Monday, October 19, 2009

Volume of Distribution: Part II


"But to me nothing - the negative, the empty - is exceedingly powerful."

~Alan Watts





We are young and our minds are open to everything. Nothing is bound. We make no a priori determination about experience and importance. All is experience. All is important. The volume in which experiences distribute - infinite.

Our first thoughts rarely find their way to binding. They are communication at its basic, primal level. From early communication we experience the reactions of others. These reactions are added to our files from which we build our first meaningful thoughts.

Thoughts distribute into space, occasionally finding--and binding to--an open mind. We are young with open minds ready to be filled, and unknowingly accepting of each and every thing. We age and the ideas and thoughts are following their natural gradient from outside to inside our minds. We still believe we have far less to contribute than we have ability to consume, and consume we do. We collect information and slowly assimilate this into our own ideas, forming them into more meaningful outward gestures. We begin to see the power of our own ideas on others.

Constantly bombarded, spaces to bind become more rare. Also, and perhaps more importantly, we begin to screen the incoming ideas and images and experiences. The rate limiting step becomes our perception. Inside of us is a space between what we form and what we communicate. Zero distribution.
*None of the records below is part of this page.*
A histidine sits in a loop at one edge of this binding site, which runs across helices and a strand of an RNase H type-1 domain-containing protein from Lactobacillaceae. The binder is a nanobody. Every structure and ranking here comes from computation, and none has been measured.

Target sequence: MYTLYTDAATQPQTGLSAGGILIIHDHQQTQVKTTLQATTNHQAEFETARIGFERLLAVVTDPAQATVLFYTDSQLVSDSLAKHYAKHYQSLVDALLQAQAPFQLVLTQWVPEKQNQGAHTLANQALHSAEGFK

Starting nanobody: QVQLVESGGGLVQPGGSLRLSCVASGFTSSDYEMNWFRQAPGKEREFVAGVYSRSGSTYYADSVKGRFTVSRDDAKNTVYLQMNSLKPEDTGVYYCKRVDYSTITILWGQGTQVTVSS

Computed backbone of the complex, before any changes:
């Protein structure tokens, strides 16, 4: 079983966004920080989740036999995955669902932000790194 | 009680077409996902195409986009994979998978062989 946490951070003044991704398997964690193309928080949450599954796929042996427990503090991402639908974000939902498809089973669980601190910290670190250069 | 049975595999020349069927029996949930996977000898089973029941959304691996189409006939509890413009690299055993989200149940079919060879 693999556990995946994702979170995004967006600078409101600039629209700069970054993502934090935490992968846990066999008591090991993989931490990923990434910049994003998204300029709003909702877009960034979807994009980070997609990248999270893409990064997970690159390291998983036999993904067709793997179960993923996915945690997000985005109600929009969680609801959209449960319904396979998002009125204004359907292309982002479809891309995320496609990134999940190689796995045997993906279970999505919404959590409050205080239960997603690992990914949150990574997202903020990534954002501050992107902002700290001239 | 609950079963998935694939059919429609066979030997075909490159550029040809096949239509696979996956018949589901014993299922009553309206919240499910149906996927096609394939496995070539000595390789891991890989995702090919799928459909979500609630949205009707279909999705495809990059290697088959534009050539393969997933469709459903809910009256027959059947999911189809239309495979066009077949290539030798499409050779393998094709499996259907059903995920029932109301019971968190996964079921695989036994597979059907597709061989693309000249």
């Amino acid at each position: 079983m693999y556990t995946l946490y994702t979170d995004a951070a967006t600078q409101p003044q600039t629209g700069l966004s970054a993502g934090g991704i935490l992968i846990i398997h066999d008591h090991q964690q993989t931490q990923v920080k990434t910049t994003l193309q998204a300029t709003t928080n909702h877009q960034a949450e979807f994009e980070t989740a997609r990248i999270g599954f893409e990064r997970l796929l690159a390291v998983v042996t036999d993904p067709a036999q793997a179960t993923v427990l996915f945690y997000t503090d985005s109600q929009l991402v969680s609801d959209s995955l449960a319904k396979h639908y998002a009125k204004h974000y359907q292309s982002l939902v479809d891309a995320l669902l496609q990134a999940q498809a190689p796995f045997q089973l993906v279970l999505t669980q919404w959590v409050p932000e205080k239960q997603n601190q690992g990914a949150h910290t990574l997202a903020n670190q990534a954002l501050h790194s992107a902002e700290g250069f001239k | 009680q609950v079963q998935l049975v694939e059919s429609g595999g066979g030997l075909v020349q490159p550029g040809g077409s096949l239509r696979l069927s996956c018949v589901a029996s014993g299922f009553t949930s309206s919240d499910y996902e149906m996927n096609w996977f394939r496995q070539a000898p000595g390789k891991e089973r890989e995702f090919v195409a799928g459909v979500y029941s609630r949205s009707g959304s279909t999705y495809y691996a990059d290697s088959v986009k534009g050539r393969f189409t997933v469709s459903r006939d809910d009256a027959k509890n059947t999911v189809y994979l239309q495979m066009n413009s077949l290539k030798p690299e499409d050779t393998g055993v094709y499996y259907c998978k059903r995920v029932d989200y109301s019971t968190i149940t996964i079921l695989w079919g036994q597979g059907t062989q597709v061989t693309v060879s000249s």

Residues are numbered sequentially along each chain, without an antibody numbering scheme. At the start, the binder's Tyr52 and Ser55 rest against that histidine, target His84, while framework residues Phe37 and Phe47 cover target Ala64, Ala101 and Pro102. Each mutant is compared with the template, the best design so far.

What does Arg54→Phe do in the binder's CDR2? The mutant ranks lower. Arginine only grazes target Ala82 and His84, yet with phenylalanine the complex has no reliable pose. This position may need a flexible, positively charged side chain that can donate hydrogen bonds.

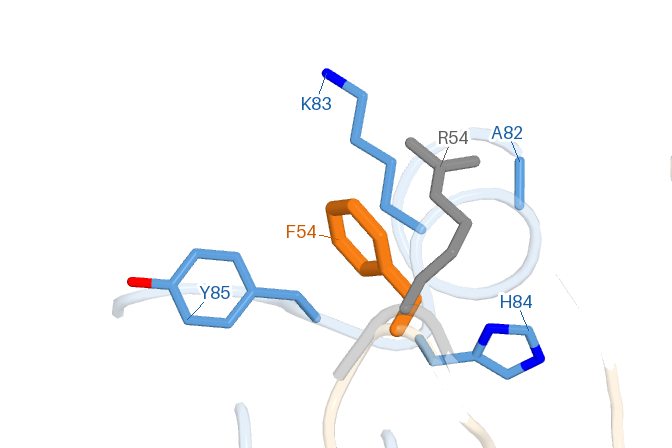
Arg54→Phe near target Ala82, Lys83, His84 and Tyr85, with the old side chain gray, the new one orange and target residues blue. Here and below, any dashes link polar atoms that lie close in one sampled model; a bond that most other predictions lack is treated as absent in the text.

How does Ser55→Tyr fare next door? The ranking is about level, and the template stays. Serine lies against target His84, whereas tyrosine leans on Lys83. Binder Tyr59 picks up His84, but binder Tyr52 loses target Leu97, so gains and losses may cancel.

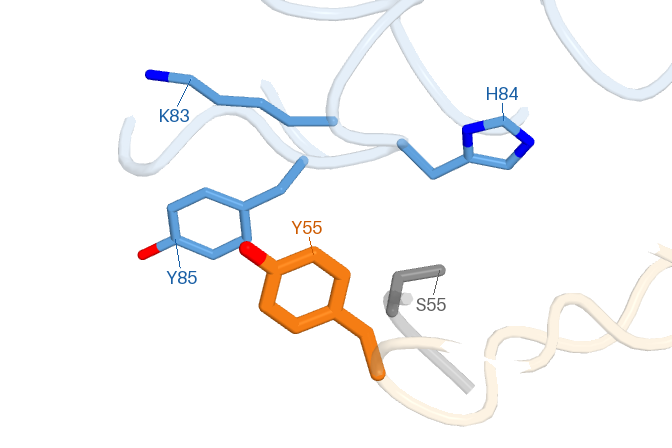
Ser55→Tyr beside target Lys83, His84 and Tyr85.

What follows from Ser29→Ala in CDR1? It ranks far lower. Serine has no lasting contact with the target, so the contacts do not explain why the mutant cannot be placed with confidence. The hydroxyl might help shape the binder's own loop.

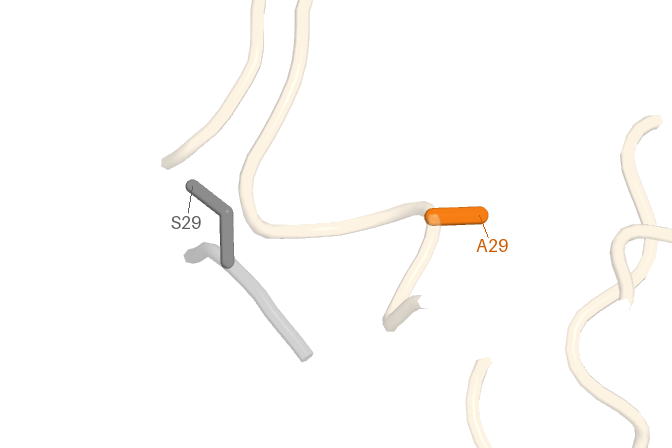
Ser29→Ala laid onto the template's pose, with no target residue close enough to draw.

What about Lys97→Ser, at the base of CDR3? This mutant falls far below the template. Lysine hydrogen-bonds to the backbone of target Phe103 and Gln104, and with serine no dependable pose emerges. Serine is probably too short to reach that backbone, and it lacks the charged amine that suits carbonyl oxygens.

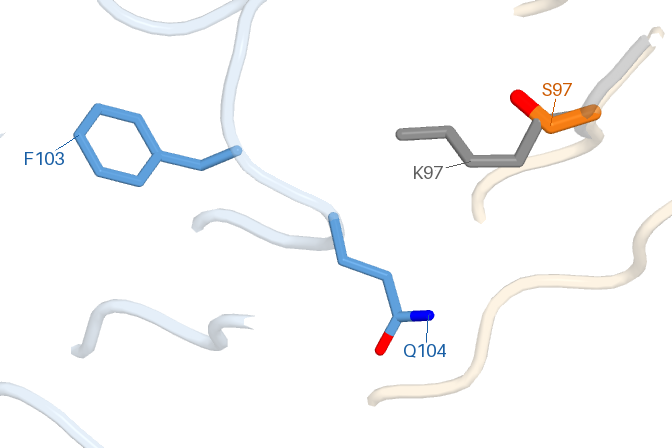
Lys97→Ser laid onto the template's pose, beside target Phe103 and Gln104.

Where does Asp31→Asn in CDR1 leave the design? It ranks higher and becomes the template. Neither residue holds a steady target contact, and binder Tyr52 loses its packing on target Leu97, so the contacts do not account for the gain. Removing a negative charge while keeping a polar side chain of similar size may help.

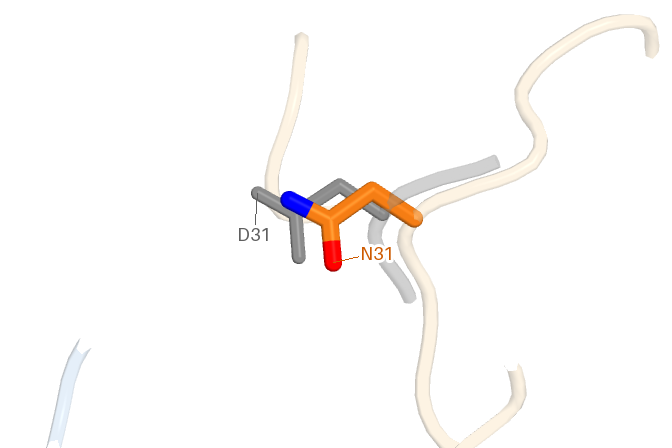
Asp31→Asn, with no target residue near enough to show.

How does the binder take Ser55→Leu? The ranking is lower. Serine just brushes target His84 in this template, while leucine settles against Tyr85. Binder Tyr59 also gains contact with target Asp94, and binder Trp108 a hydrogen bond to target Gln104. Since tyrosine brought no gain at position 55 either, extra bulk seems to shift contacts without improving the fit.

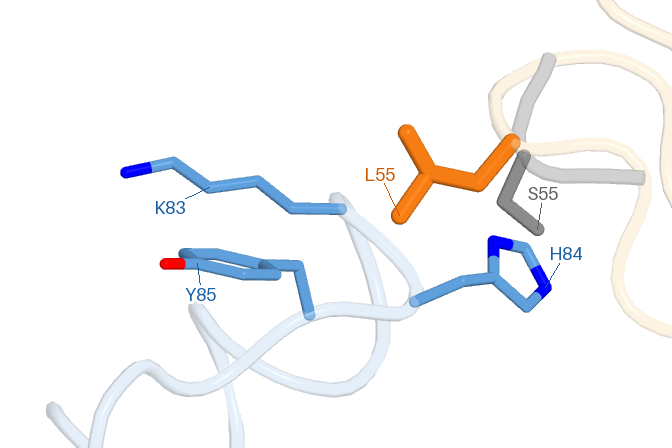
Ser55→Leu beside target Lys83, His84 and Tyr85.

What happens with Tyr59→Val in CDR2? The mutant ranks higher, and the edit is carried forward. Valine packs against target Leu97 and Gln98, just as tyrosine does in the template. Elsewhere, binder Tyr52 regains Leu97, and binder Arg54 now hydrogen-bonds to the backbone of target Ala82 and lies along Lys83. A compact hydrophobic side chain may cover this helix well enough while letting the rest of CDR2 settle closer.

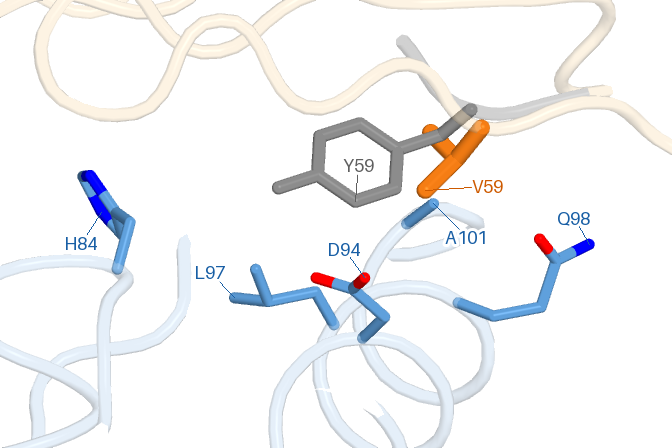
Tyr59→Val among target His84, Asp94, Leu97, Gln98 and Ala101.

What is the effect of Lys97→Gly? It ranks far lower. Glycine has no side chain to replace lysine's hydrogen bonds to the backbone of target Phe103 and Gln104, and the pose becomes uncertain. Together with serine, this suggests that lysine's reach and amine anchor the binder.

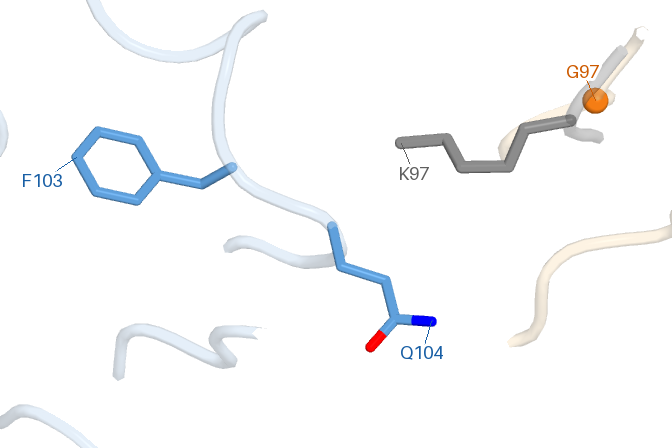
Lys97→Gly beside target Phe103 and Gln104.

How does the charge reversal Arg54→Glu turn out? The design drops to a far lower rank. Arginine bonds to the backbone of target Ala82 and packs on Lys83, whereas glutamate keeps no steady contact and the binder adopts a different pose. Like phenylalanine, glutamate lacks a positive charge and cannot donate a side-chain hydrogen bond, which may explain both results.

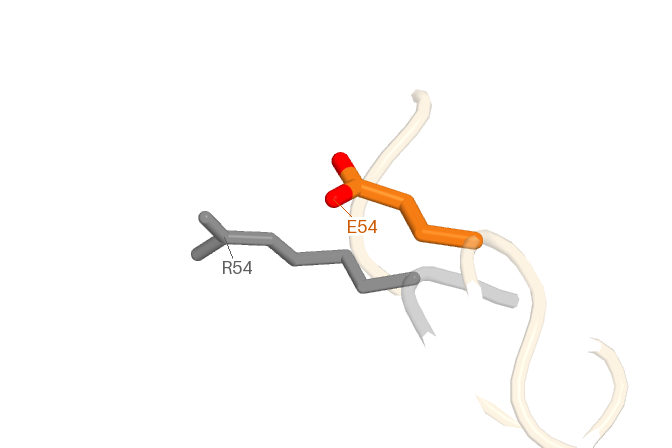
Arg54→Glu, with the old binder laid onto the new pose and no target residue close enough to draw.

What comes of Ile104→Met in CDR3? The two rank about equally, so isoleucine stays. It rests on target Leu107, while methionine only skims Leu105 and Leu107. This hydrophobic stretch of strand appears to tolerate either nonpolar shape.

Competition between our own ideas and external thoughts and ideas soon dictate which find acceptance and finally purchase and are assimilated, filed away. Some days we are non-consumers. We only produce. Some other contributors are open to our ideas and our thoughts bind, there, chiseling at the assimilation formed inside of them.

1 comment:

Steve Moss said...

That was cool... but I feel like there's more... keep going, man!